Memory Poisoning: For agents with persistent memory, attackers may inject false memories or manipulate stored context to influence future behavior.

Multi-Agent Collusion: Research shows that when agents share memory, databases, execution privileges, or delegated tasks, a single compromised agent can repeatedly trigger harmful actions across the system. This emergent collusion arises from shared state and privileges rather than explicit coordination.

Tool Misuse: Agents with access to tools (file systems, APIs, email) can be manipulated into using those tools for unauthorized purposes.

Supply Chain Attacks: A 2025 supply chain attack on the OpenAI plugin ecosystem resulted in compromised agent credentials being harvested from 47 enterprise deployments.

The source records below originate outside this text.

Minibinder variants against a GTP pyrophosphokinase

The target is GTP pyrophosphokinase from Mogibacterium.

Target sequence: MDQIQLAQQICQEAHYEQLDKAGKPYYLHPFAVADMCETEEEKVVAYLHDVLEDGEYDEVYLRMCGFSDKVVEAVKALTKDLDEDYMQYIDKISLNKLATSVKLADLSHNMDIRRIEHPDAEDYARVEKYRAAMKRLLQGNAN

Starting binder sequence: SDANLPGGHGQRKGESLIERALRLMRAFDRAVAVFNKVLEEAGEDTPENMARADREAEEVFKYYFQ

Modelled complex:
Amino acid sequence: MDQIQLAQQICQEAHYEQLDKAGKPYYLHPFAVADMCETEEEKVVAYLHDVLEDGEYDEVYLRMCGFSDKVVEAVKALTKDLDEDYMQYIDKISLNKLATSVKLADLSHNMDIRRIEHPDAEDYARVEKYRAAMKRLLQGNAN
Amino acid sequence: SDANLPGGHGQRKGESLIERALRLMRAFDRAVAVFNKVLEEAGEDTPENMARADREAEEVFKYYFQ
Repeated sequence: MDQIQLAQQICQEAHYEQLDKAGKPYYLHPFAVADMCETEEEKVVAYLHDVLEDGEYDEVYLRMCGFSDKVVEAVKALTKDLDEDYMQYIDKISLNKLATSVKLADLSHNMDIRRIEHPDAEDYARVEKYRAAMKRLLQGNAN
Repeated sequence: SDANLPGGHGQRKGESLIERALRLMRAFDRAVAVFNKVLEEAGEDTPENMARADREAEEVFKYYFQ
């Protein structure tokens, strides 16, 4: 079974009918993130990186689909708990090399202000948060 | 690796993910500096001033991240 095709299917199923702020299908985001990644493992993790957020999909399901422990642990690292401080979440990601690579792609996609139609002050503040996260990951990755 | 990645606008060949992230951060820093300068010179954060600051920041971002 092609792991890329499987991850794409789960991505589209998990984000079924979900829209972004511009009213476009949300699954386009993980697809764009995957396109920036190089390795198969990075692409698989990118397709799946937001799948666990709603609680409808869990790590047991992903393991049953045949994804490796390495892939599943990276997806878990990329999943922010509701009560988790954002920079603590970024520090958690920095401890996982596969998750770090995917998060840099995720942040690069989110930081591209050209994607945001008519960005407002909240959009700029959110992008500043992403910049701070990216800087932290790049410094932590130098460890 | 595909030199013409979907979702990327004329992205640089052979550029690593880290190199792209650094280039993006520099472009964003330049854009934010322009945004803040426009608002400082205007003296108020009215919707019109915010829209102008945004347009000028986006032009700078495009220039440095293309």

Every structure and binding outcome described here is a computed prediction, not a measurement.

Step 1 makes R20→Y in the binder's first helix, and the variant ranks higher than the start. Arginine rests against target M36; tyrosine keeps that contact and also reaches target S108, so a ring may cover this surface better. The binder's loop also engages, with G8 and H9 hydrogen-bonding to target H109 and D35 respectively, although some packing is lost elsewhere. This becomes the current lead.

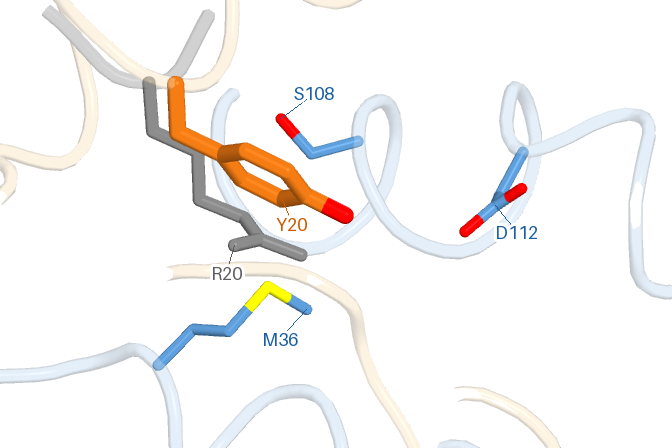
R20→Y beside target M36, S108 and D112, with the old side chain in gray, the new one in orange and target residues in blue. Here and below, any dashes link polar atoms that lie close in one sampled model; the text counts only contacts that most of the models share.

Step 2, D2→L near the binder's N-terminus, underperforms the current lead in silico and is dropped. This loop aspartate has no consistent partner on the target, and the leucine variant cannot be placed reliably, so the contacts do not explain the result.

Attackers used these credentials to access customer data, financial records, and proprietary code for six months before discovery.

The MCP (Model Context Protocol), launched by Anthropic in November 2024, creates new attack vectors through indirect prompt injection vulnerabilities as AI assistants interpret natural language commands before sending them to MCP servers.

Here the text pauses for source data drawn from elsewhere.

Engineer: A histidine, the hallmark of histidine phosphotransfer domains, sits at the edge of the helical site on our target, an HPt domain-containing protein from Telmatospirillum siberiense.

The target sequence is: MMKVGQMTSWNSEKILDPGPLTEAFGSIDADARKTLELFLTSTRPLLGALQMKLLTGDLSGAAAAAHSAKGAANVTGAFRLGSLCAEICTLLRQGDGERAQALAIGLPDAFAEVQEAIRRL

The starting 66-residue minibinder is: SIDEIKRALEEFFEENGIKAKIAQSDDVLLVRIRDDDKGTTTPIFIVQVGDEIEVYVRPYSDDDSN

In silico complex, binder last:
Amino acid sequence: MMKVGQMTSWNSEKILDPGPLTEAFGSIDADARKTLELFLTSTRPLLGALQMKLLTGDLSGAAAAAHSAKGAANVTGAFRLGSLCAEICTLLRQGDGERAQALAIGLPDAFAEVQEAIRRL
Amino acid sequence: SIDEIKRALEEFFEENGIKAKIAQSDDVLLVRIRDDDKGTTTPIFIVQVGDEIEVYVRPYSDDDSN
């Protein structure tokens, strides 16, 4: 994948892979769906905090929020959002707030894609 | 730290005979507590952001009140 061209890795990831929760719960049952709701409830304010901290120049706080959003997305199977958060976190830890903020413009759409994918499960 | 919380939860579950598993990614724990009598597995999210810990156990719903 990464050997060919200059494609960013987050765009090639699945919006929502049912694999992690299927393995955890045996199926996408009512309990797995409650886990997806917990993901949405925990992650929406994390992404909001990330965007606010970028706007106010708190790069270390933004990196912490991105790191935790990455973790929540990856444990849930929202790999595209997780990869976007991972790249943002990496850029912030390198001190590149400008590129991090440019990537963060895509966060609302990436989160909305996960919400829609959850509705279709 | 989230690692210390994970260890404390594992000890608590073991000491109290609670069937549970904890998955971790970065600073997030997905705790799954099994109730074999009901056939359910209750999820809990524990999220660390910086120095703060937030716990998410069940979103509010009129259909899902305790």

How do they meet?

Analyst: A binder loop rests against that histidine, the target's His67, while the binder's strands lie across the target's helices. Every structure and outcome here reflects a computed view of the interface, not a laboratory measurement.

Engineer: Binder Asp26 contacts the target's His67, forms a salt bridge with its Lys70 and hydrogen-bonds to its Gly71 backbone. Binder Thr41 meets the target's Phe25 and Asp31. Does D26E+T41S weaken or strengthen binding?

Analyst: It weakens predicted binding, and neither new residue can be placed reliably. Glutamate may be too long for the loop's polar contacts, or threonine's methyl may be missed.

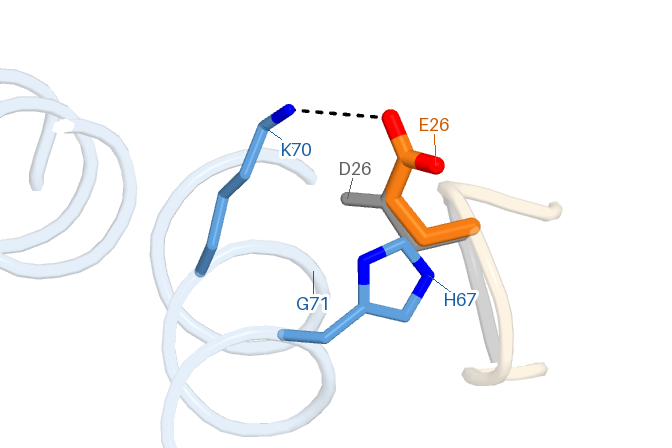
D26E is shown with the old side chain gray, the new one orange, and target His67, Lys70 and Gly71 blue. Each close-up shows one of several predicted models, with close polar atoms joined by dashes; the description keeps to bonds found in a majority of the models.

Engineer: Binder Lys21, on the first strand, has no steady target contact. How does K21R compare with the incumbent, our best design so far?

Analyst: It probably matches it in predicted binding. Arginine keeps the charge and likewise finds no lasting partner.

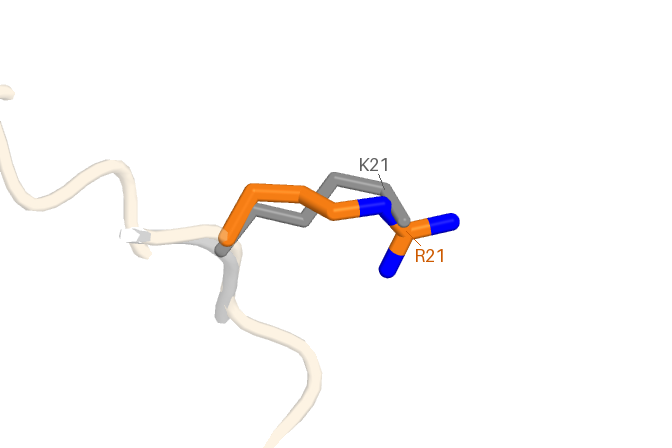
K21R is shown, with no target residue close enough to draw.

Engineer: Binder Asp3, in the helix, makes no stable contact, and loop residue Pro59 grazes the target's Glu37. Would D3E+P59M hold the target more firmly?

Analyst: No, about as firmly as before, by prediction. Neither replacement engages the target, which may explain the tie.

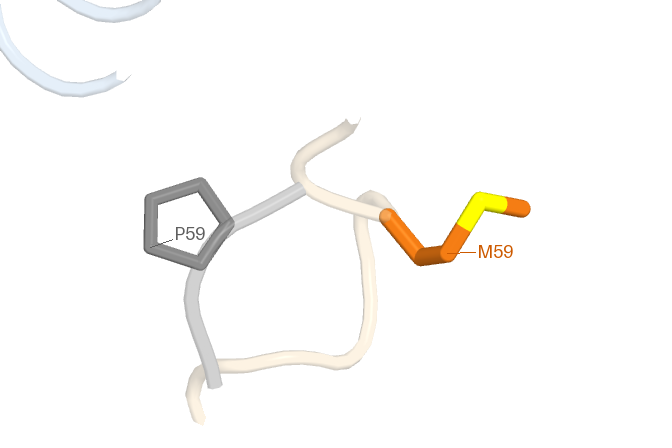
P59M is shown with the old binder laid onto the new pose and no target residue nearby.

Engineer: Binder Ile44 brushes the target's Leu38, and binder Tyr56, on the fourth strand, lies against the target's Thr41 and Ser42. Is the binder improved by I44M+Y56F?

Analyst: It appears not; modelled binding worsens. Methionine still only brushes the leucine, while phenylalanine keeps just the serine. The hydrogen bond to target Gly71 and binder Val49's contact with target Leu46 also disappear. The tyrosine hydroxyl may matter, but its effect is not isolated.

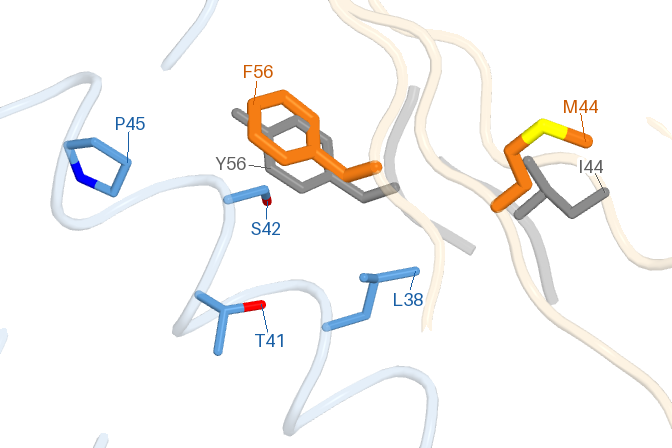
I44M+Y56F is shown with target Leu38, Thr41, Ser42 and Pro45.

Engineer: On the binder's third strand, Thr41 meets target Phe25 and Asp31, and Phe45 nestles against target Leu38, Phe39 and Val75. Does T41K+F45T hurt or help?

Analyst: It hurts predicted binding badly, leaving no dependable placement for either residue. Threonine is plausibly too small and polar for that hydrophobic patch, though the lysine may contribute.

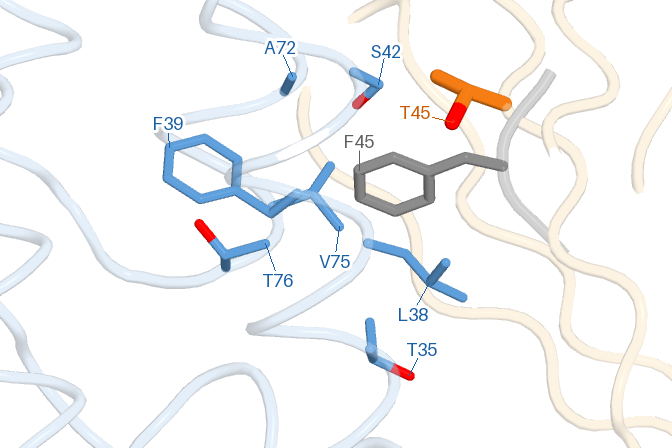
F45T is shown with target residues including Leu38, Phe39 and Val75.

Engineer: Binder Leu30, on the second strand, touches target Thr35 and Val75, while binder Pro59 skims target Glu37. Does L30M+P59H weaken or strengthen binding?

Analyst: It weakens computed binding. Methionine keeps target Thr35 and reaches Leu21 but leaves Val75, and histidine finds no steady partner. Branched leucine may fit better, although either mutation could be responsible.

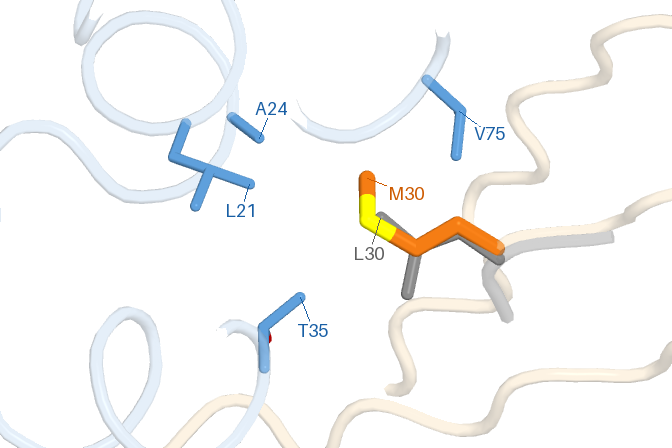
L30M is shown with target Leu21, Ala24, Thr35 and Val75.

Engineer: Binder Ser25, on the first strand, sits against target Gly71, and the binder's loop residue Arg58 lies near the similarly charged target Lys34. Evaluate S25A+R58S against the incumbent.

Traditional security tools face fundamental challenges with AI-specific attacks:

Scale of Data Movement: AI agents move 16x more data than human users, according to Obsidian Security research. This expanded attack surface requires new monitoring approaches.

Behavioral Unpredictability: Unlike traditional workloads, AI agents exhibit non-deterministic behaviors that are difficult to baseline. Microsoft explicitly recognized at Ignite 2025 that autonomous agents operating with increasing decision-making authority require fundamentally different security controls.

Semantic Attacks: Attack payloads are natural language, not exploit code. Traditional signature matching is ineffective when the same attack can be phrased infinitely many ways.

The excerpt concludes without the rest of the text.